You can talk about how good someone is at communicating--whether they can communicate sometimes, always, or communicate some things but not other things--like being able to answer questions but not spontaneously explain something that they are thinking about. On that scale, I am toward the more skilled end, able to speak almost all of the time, read and write all of the time unless in complete shutdown, start conversations on my own, and make up my own sentences fast enough to participate in a normal-speed conversation with up to two people at once.
You can talk about how good someone is at taking care of themselves, all the way from things like remembering to eat, to doing your own laundry, to earning money for yourself. That's not a one-dimensional scale, either--some people who can work might still be reminded to eat, for example. Me--well, I can't work yet; but I can't go to school. I can do my own self-care and don't need an aide, but it took me until my late teens to learn, and it still takes more time than it does for most people. I can clean my own apartment. I'm still routine-dependent for all of it, but the routines work, so why complain?
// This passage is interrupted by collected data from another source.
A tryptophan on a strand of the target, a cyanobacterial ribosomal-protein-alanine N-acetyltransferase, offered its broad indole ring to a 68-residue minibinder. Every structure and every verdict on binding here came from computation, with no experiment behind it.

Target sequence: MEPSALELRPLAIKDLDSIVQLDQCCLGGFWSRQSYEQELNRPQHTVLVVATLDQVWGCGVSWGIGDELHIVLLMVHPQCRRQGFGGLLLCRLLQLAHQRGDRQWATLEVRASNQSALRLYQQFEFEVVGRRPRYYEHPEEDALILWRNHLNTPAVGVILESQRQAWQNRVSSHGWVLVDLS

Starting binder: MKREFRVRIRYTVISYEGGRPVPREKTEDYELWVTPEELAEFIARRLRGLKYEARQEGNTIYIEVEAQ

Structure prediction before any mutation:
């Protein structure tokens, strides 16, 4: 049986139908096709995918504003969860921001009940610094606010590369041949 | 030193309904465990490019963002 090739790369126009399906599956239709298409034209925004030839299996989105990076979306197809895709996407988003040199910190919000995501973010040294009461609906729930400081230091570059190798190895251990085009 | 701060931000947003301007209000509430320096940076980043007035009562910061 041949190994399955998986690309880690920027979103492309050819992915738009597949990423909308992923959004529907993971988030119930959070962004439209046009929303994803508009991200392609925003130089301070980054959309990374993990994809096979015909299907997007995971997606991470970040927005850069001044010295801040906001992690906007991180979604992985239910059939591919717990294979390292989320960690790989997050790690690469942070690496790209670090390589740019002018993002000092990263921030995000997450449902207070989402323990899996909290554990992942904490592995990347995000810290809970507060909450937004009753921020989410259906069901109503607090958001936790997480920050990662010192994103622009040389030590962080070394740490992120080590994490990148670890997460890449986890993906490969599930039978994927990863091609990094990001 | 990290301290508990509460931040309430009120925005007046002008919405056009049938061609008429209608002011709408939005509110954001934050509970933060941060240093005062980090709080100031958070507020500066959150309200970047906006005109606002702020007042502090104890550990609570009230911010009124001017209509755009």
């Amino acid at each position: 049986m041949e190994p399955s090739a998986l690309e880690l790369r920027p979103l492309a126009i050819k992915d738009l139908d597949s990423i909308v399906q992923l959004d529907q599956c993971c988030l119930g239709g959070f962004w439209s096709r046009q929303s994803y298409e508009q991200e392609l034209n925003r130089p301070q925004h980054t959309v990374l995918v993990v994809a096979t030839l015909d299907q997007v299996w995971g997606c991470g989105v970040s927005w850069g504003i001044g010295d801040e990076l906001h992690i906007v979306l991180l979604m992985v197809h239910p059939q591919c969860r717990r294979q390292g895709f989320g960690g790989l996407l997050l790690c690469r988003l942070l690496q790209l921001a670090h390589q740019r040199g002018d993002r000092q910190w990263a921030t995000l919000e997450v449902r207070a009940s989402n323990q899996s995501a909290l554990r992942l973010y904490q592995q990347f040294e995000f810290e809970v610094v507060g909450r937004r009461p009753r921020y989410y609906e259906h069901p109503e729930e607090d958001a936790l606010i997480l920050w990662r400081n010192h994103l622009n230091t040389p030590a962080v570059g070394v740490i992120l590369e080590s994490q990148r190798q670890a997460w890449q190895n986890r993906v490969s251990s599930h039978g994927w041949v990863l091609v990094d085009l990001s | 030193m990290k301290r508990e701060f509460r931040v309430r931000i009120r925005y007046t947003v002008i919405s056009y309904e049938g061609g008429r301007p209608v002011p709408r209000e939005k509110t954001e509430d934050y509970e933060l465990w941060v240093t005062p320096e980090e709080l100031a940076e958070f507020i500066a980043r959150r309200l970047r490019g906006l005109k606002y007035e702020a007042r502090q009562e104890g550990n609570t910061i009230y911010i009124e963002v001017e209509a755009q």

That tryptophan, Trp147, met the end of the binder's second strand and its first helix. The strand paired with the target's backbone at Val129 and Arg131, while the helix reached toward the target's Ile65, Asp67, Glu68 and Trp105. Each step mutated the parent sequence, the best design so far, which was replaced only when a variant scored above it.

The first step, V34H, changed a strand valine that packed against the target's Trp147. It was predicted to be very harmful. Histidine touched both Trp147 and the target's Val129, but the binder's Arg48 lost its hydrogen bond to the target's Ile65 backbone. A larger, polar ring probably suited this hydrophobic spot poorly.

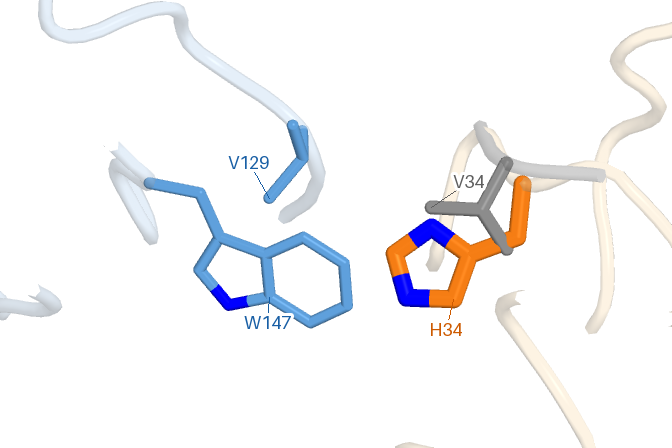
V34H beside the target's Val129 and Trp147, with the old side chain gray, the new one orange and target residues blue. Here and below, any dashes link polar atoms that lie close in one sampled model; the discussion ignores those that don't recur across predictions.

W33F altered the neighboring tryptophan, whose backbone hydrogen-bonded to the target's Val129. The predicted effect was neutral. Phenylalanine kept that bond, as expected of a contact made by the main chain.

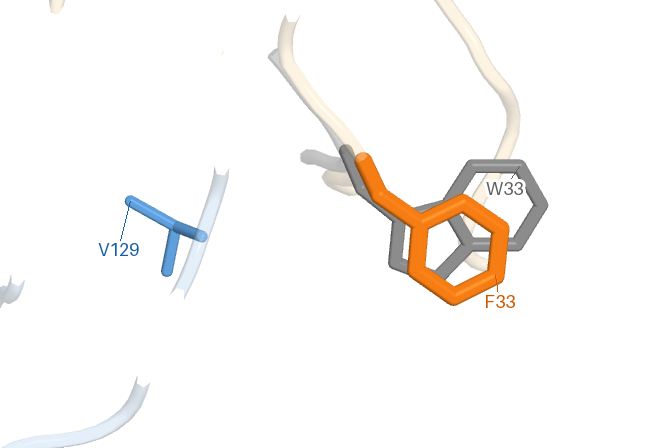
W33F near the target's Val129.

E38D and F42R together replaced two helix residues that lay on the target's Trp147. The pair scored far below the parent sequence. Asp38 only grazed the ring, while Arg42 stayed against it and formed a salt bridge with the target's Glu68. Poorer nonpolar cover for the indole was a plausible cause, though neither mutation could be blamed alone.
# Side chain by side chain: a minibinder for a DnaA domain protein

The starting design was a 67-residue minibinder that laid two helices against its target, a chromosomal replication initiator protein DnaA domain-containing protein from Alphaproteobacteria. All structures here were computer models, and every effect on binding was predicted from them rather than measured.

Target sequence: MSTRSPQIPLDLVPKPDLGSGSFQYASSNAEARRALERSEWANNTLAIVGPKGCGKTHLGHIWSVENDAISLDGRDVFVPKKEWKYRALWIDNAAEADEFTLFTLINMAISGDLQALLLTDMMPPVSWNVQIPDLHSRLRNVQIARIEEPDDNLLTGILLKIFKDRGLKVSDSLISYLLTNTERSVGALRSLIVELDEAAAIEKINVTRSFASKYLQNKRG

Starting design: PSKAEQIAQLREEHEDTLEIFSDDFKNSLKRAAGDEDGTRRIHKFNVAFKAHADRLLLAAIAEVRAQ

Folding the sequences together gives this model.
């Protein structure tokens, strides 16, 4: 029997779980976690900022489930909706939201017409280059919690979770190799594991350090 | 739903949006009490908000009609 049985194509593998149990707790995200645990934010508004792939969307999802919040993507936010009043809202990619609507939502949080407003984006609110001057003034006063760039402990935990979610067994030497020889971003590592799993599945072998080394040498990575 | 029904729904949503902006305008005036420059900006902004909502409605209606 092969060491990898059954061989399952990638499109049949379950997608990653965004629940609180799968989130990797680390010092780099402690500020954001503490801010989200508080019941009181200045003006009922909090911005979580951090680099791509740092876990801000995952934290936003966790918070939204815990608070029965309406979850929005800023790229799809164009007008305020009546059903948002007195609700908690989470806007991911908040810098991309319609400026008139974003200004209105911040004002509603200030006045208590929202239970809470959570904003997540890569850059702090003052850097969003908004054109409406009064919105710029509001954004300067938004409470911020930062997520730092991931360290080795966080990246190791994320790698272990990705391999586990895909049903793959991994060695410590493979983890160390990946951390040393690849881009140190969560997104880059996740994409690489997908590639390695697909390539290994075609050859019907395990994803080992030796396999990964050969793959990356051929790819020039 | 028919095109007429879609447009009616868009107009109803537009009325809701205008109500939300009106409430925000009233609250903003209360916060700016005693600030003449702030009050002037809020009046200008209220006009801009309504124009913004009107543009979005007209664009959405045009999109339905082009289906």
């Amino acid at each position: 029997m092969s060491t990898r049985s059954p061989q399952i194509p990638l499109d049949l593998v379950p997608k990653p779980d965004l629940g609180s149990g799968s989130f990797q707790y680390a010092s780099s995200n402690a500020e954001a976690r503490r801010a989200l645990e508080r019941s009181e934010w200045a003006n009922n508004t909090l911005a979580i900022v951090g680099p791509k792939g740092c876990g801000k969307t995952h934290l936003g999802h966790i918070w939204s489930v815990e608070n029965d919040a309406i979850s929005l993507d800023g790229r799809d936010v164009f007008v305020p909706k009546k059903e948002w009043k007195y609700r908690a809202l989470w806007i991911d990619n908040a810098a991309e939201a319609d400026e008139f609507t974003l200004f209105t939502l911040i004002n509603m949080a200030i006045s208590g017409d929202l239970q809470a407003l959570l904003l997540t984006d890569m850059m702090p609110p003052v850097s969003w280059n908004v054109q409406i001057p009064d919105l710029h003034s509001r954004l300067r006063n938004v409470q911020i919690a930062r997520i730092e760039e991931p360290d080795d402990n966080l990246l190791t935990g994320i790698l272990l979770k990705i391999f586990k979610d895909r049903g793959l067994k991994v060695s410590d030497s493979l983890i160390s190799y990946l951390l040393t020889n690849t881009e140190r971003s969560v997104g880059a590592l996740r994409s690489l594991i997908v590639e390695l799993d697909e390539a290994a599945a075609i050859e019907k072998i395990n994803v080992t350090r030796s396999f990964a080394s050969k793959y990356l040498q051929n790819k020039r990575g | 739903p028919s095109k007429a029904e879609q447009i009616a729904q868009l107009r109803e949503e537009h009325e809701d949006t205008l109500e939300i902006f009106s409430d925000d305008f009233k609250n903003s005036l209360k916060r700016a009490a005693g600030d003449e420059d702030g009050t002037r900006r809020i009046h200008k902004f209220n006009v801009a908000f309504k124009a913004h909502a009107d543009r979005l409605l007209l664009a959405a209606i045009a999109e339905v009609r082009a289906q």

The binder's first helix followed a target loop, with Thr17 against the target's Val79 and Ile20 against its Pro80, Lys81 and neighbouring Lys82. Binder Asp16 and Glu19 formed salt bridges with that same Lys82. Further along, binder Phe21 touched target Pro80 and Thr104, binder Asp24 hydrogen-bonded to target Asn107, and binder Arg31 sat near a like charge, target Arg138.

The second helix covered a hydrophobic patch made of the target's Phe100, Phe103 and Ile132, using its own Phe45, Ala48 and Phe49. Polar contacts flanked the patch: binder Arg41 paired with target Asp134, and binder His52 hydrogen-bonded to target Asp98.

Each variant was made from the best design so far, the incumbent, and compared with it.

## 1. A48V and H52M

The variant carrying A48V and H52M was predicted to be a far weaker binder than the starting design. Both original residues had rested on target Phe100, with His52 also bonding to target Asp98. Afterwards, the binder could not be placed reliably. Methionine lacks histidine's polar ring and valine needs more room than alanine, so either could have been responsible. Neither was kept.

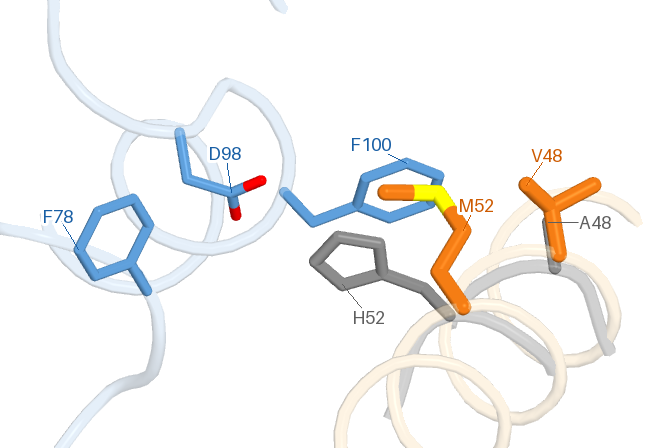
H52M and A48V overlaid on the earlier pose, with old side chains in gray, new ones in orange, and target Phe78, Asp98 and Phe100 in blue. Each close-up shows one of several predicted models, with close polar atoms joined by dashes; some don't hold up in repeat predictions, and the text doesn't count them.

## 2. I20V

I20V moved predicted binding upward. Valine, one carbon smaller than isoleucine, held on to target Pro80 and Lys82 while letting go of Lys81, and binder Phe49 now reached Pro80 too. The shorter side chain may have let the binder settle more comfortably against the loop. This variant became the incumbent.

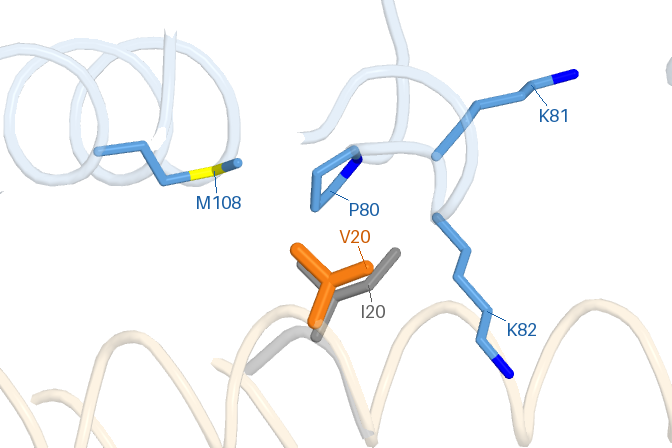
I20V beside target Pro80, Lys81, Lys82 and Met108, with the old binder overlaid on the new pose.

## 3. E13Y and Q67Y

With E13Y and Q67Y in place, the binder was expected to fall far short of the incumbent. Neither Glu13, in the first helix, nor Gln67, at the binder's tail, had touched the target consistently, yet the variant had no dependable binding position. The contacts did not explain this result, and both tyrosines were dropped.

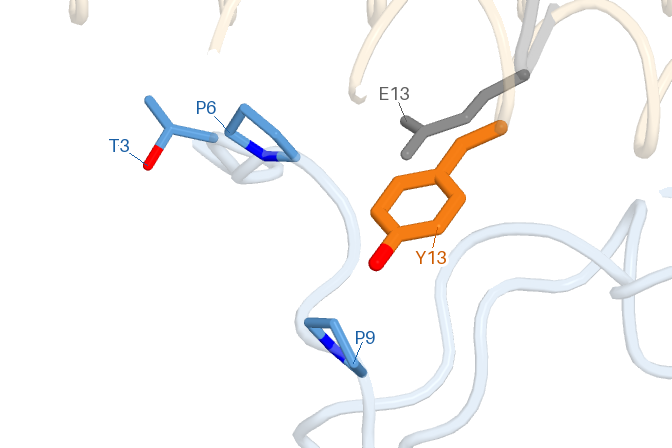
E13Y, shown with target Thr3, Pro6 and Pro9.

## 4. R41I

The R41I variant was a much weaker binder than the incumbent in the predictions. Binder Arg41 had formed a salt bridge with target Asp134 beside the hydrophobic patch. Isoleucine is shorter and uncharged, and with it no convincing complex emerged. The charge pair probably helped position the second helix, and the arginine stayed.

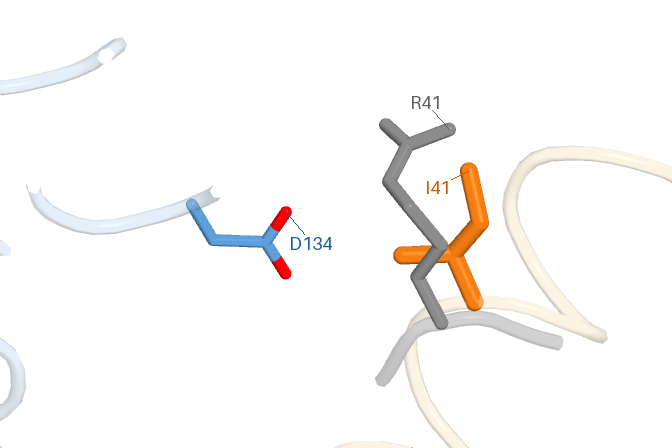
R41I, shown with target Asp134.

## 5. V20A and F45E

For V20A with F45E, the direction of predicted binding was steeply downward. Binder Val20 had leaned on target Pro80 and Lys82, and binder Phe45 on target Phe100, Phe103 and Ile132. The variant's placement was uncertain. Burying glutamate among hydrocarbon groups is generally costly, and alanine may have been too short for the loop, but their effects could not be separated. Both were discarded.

Those things don't really go together. There are people who can take care of themselves but not talk; people who have a low GAF score who are employed. Each case is different. Most people on the spectrum could probably be called "high-functioning" by some criteria and "low-functioning" by others. And it's even worse that lots of people think that "HFA" and "LFA" are official diagnostic labels that can be used to predict things about a person. They can't--but that doesn't stop people from hearing that you are one or the other and making assumptions that often aren't true.
Functioning levels, are meaningless. There's nothing you can say with functioning levels that you don't have to clarify afterward to make sure you're not misunderstood.